My Parents: Aden and Ruby Wagar
After my grandparents, William Ross and Ellen Wagar, moved from Big Beaver, Saskatchewan, back to Ontario, my parents, Aden and Ruby Wagar, decided to do the same. They settled in Dyment, Ontario, along with them.
Around 1928, Aden and Ruby established a homestead north of the village, across the railway tracks. Their oldest children—Clayton, Richard (Dick), and my sister June—walked to school at what is now the present-day hall, which at that time served as the schoolhouse.
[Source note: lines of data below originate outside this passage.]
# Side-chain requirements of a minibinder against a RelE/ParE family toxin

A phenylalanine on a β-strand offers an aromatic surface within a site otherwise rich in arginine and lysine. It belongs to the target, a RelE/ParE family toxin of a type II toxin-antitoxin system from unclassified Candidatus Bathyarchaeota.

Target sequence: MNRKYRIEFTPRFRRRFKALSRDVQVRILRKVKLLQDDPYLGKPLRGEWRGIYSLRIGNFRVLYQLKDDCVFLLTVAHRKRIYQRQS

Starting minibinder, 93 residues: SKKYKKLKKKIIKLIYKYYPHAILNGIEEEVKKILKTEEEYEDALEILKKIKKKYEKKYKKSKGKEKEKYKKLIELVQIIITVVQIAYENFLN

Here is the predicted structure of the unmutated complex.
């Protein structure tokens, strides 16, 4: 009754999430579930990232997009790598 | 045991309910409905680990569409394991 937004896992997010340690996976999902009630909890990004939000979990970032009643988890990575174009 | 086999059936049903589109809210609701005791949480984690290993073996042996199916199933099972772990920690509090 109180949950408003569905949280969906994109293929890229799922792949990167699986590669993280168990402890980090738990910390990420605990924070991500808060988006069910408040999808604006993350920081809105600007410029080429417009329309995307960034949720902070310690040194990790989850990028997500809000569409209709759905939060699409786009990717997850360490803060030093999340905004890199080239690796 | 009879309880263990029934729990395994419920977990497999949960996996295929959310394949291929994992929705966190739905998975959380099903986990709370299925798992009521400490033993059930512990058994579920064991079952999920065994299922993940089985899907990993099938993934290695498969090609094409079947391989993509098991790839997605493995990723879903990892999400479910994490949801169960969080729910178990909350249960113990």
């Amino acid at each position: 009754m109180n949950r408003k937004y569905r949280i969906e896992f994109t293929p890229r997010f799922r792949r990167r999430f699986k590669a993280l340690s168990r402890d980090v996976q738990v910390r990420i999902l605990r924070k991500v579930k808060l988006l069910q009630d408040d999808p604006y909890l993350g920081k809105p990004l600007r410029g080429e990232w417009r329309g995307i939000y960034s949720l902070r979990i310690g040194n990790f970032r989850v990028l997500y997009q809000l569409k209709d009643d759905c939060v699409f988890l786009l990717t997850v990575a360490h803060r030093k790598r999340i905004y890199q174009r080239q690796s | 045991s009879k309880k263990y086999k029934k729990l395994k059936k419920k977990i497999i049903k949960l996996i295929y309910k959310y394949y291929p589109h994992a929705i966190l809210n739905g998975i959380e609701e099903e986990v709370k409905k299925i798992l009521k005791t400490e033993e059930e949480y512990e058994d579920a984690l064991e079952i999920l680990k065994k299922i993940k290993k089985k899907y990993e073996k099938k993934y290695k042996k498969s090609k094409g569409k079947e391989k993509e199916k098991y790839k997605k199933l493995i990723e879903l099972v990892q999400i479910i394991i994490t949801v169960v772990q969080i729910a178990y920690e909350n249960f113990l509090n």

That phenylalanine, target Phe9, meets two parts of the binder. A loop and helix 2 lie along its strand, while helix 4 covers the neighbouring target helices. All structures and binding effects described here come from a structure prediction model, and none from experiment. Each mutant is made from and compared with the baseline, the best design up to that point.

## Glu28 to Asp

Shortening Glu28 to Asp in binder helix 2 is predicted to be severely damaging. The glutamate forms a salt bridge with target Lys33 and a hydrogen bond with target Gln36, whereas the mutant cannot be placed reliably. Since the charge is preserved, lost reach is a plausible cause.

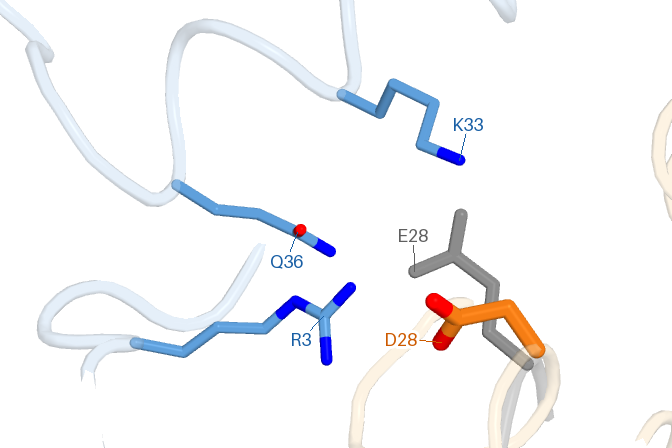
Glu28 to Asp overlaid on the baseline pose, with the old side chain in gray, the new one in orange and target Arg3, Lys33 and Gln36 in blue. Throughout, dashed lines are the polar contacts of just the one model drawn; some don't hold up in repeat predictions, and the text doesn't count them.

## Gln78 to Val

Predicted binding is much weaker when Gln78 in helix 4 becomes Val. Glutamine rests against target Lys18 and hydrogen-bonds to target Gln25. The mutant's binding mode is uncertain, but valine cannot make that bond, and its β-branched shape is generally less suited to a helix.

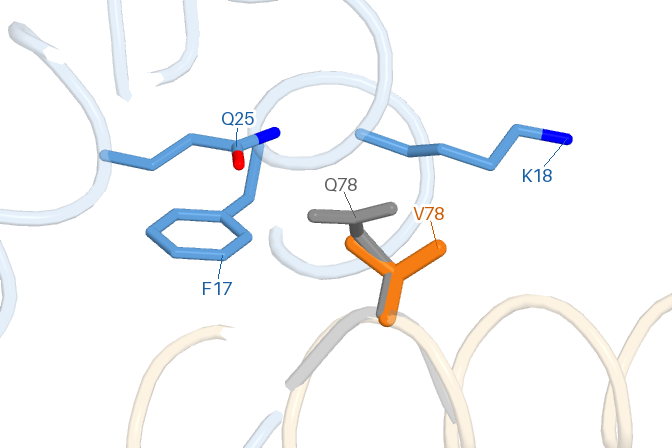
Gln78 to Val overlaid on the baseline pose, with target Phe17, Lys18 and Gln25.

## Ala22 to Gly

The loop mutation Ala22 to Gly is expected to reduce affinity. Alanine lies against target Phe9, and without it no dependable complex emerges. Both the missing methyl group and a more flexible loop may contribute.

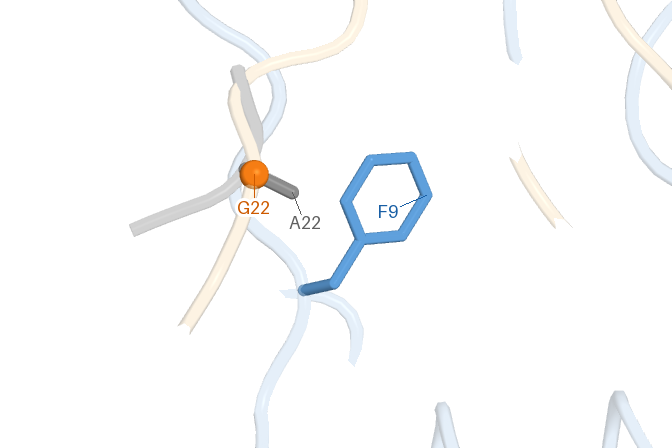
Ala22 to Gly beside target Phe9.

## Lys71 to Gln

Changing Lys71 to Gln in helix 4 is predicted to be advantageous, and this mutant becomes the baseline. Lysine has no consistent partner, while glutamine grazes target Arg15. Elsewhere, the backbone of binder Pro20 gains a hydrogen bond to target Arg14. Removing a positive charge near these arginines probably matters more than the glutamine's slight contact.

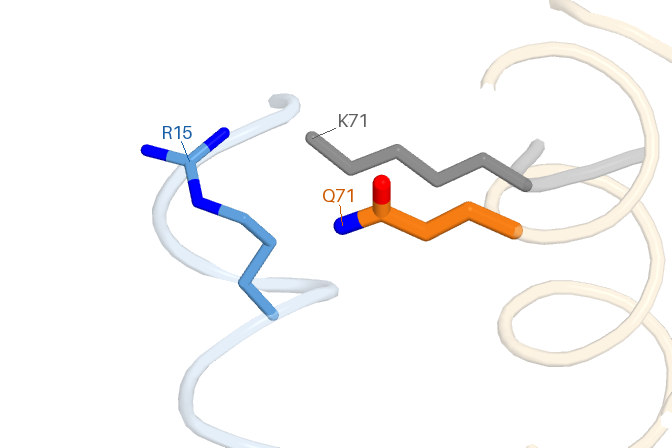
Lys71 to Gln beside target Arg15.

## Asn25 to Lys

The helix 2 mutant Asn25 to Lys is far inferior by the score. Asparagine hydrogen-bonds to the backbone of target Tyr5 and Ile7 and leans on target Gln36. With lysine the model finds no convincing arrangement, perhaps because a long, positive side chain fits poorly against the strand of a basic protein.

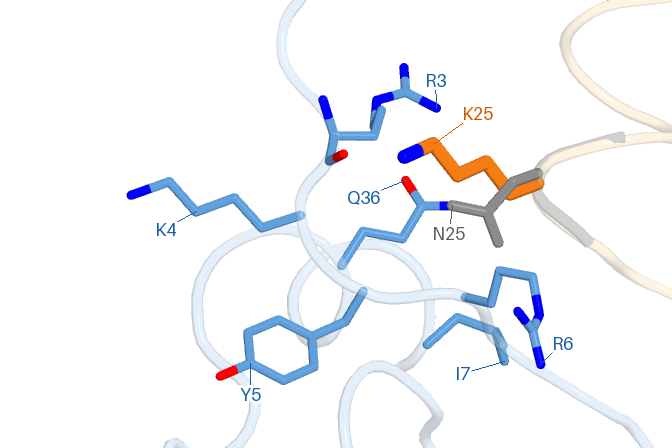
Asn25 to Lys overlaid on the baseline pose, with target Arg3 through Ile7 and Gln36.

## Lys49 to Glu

The walk was long, approximately a mile and a half to nearly two miles from the homestead.
They often walked with other children from the area, including Len Rustan and his sisters Clara and Agnes, Orvie Henderson, and the Richardson boys, Bert and Einor. My brother Henry was not yet of school age, so he was spared the long walk, especially during deep winter snowfalls. Occasionally, when the snow was especially heavy, the children were able to ride to school by horse and sleigh, which made the journey easier. As they used to say, “the good old days.”
The family lived in Dyment until 1937, when they moved to Dryden in search of better opportunities. Two more children were born there: Marjorie in 1937 and Betty-Lynn in 1945.
Tragically, my brother Richard (“Dick”) was killed in a workplace accident in 1943 while doing construction work on the Dempster–Alaska Highway, which was being built during the war. He was buried in Dryden.
When my grandfather William Ross Wagar passed away in 1953, the family decided that he should also be buried in Dryden, near Richard, even though he had donated the land that later became the Dyment cemetery.